_BRIEF_
Determine how many lines of the entries that follow contain "minibinder", and respond with that number alone.

_EXCERPTED RECORDS_
▬▬▬

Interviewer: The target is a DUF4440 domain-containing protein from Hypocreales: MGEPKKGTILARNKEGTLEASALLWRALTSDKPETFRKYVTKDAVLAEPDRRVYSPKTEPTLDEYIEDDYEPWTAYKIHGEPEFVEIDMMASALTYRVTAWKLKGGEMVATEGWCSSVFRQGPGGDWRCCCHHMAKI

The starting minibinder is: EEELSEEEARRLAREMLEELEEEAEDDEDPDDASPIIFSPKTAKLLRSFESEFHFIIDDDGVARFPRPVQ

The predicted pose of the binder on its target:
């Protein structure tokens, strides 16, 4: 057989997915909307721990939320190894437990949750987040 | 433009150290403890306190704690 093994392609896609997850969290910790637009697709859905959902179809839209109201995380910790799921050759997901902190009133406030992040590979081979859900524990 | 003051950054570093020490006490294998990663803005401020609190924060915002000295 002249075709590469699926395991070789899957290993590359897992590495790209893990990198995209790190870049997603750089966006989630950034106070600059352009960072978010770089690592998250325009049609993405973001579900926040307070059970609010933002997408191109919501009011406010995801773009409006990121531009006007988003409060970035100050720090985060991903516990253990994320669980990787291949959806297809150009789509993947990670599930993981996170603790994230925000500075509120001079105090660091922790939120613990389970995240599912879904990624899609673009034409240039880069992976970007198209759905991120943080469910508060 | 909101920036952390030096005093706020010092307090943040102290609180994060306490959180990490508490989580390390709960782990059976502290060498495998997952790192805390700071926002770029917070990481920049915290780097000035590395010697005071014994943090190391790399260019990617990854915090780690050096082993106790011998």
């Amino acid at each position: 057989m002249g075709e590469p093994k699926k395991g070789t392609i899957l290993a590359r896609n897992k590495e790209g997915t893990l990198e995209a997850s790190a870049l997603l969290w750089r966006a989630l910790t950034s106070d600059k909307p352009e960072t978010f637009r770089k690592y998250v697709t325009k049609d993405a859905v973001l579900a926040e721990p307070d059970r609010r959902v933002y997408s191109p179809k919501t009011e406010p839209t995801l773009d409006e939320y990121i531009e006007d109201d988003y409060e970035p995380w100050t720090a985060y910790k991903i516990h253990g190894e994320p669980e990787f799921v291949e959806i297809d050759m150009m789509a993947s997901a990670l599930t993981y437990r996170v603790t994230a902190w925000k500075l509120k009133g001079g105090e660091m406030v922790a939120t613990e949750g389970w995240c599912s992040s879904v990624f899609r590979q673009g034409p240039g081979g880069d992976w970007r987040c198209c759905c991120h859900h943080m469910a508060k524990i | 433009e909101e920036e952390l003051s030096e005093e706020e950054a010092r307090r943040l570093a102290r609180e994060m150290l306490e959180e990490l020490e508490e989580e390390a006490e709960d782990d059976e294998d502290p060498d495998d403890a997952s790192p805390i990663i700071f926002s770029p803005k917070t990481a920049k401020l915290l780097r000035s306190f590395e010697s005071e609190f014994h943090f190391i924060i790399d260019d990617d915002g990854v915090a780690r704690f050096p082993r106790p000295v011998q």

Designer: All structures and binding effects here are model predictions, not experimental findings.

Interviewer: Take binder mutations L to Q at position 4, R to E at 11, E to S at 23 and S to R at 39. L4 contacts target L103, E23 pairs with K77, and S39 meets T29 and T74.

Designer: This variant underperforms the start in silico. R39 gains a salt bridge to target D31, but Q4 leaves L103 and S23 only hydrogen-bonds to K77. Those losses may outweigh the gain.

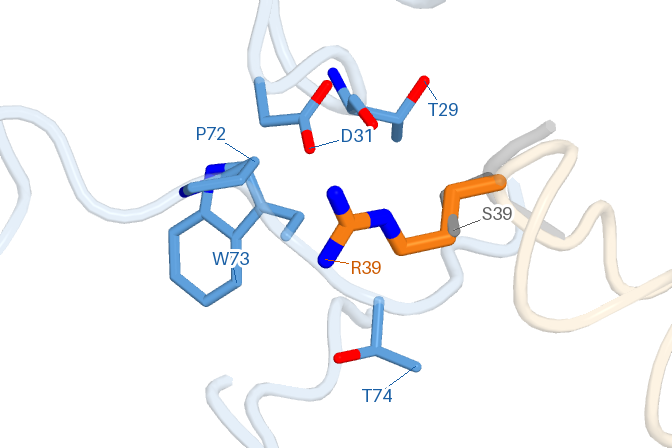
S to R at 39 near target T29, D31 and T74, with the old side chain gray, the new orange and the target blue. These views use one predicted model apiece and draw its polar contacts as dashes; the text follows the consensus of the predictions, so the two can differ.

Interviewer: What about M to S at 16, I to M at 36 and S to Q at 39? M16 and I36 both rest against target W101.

▬▬▬

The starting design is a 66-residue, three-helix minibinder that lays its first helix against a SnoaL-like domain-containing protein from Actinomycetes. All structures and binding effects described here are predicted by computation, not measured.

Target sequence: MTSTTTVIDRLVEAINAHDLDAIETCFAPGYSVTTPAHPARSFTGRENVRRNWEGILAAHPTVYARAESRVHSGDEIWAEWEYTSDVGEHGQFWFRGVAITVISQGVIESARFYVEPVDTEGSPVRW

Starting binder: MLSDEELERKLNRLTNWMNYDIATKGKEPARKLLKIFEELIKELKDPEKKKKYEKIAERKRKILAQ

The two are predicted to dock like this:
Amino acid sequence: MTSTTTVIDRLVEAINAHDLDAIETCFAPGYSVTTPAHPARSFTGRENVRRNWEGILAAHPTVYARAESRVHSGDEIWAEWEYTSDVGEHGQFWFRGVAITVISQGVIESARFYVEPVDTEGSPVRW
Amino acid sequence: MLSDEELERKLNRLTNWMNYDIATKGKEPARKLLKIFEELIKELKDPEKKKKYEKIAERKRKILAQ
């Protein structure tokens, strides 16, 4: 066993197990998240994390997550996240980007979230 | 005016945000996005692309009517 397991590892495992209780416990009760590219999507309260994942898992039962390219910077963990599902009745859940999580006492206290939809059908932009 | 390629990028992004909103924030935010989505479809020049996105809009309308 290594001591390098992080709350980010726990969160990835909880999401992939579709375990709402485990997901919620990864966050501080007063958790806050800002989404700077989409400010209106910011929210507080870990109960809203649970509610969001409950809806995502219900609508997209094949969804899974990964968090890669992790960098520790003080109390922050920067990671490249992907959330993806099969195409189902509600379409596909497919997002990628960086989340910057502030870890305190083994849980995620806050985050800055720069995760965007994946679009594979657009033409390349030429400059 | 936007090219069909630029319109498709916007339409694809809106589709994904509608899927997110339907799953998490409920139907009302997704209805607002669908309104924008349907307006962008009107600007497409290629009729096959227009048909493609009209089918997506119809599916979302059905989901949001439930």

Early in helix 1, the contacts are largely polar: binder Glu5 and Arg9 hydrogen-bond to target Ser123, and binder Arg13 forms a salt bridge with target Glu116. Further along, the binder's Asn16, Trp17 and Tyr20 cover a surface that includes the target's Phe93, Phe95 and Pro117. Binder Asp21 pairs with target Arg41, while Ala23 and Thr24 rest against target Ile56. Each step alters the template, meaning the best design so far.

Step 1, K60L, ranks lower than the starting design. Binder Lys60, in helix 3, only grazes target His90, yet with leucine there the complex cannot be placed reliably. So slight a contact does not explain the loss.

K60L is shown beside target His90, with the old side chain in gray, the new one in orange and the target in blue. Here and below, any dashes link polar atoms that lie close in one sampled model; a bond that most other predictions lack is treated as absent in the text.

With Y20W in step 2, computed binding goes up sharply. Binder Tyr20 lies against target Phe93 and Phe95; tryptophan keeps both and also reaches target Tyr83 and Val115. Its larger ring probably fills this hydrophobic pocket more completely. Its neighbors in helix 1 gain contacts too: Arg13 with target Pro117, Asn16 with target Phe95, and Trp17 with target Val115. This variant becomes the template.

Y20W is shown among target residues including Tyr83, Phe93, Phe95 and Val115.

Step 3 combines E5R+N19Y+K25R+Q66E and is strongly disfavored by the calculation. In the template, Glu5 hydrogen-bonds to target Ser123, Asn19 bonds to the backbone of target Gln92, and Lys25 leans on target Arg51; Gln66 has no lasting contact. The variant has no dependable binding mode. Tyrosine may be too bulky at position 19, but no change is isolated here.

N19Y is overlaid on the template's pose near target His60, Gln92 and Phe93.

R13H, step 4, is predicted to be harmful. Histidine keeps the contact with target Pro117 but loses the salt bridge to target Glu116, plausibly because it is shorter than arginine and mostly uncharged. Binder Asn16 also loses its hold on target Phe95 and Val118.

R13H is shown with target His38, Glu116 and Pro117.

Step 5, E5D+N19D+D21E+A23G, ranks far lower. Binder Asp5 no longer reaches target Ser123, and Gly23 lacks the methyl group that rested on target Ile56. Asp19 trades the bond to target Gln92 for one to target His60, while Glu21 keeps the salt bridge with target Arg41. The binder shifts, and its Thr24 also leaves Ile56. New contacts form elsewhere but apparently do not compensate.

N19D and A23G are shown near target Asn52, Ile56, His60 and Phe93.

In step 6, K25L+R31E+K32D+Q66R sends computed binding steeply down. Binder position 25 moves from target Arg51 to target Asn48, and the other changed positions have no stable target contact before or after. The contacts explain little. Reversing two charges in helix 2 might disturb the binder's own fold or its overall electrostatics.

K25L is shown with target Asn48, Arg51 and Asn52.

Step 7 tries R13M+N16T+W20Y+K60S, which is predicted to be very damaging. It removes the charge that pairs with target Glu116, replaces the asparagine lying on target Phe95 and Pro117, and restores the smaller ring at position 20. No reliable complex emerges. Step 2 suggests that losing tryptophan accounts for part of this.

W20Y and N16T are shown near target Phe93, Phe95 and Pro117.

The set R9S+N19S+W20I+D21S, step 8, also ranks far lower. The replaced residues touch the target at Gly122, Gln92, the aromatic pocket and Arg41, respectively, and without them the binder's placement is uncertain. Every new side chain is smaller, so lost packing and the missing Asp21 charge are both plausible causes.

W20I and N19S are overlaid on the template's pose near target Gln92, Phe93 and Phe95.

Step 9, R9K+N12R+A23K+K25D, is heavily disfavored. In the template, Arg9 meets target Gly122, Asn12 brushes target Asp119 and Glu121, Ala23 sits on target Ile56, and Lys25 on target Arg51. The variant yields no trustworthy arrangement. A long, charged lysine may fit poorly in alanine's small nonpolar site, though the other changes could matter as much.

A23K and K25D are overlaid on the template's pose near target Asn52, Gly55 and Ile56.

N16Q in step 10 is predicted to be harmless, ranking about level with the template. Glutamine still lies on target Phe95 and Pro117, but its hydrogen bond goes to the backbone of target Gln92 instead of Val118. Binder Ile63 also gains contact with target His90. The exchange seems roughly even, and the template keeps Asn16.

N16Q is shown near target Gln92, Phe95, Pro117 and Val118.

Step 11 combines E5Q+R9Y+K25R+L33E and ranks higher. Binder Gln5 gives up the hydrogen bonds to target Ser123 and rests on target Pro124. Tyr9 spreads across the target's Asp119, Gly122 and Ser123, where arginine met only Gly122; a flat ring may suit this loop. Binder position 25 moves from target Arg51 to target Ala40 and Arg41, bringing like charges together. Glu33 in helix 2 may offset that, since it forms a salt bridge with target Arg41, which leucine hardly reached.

▬▬▬

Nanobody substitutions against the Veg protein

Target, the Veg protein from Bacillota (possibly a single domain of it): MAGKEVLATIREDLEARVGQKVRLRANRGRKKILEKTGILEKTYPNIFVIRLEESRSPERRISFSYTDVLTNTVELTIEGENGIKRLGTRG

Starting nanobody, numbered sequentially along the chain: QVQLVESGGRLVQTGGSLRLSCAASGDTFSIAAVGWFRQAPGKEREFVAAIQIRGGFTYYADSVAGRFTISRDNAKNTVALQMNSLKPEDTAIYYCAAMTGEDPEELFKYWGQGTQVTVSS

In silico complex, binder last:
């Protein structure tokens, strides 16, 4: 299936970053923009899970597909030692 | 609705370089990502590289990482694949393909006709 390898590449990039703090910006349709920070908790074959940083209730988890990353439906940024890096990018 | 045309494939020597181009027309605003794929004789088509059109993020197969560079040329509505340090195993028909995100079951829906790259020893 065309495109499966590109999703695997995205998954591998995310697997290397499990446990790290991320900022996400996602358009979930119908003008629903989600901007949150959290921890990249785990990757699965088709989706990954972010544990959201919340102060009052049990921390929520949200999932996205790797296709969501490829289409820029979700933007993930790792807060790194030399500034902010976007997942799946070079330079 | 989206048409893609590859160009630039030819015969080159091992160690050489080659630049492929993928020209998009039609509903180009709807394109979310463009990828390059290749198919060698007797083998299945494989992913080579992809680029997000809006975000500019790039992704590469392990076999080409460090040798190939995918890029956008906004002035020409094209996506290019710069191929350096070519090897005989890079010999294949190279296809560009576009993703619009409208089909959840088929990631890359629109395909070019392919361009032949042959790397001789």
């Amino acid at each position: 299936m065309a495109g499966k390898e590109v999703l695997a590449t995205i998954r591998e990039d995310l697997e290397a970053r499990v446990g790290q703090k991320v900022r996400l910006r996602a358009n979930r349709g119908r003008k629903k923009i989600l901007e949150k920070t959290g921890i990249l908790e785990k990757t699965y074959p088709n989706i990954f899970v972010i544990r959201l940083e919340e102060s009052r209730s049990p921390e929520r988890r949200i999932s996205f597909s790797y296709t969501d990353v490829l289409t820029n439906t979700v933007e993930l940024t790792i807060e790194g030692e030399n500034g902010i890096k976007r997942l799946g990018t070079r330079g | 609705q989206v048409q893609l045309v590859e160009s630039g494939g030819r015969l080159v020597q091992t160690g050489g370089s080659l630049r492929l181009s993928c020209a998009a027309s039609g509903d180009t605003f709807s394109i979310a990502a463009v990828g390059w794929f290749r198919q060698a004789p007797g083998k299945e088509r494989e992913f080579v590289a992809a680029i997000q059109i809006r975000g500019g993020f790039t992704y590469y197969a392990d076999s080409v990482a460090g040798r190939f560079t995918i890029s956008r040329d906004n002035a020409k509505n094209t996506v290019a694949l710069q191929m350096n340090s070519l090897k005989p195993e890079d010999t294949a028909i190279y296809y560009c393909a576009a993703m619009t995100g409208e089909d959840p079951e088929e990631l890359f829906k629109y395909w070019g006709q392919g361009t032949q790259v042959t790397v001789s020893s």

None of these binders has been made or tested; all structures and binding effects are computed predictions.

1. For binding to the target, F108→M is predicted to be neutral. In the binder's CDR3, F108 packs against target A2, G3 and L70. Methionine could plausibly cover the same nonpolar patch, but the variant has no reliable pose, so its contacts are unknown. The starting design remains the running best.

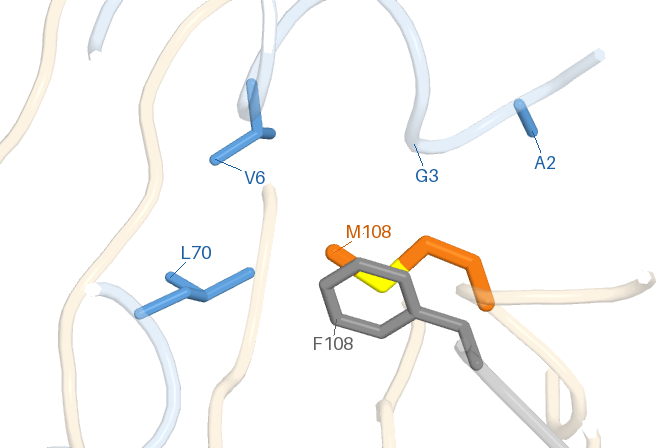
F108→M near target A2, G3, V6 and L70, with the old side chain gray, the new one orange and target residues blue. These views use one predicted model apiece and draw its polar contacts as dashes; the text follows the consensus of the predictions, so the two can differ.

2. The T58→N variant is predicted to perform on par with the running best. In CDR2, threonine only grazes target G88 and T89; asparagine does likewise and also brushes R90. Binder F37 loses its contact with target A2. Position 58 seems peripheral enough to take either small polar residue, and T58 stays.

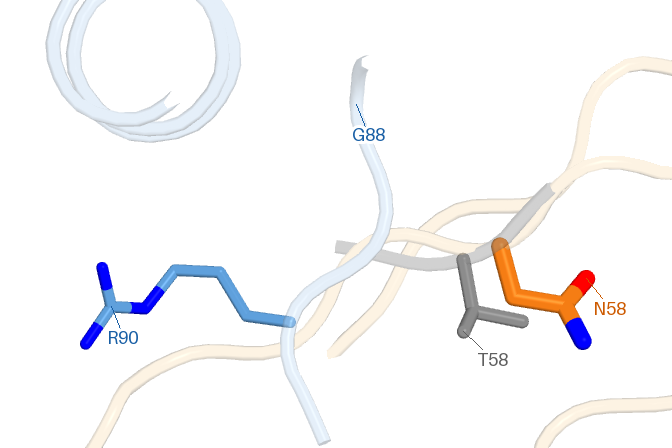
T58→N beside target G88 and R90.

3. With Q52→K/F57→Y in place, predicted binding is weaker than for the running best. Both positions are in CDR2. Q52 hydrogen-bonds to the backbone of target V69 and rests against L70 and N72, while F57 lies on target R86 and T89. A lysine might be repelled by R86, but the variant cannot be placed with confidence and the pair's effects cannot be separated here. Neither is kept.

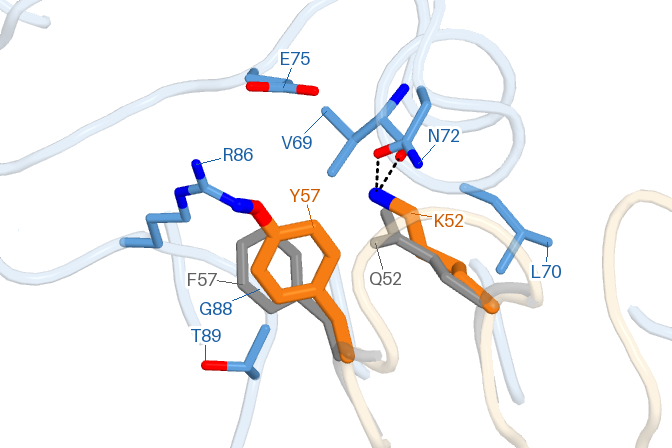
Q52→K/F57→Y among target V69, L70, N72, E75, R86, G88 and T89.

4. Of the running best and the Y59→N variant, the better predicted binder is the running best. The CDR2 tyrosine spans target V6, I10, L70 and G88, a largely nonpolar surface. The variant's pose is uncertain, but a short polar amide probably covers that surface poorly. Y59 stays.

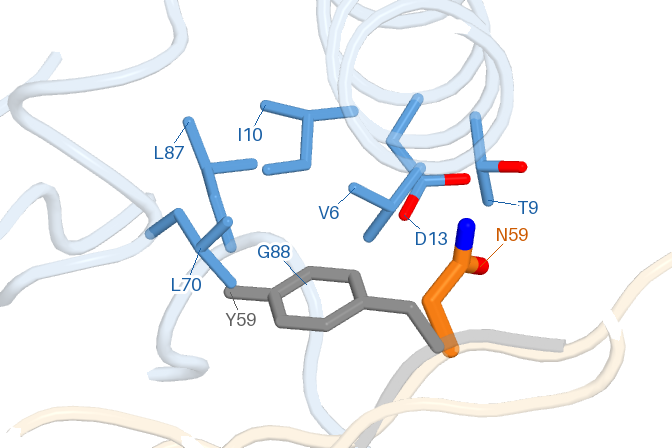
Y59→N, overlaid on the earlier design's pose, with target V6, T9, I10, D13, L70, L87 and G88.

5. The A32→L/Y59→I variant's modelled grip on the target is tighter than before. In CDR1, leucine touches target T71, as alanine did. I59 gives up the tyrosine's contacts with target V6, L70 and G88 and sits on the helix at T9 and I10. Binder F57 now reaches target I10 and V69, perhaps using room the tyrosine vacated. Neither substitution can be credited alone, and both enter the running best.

▬▬▬

_EXERCISE RESPONSE_
2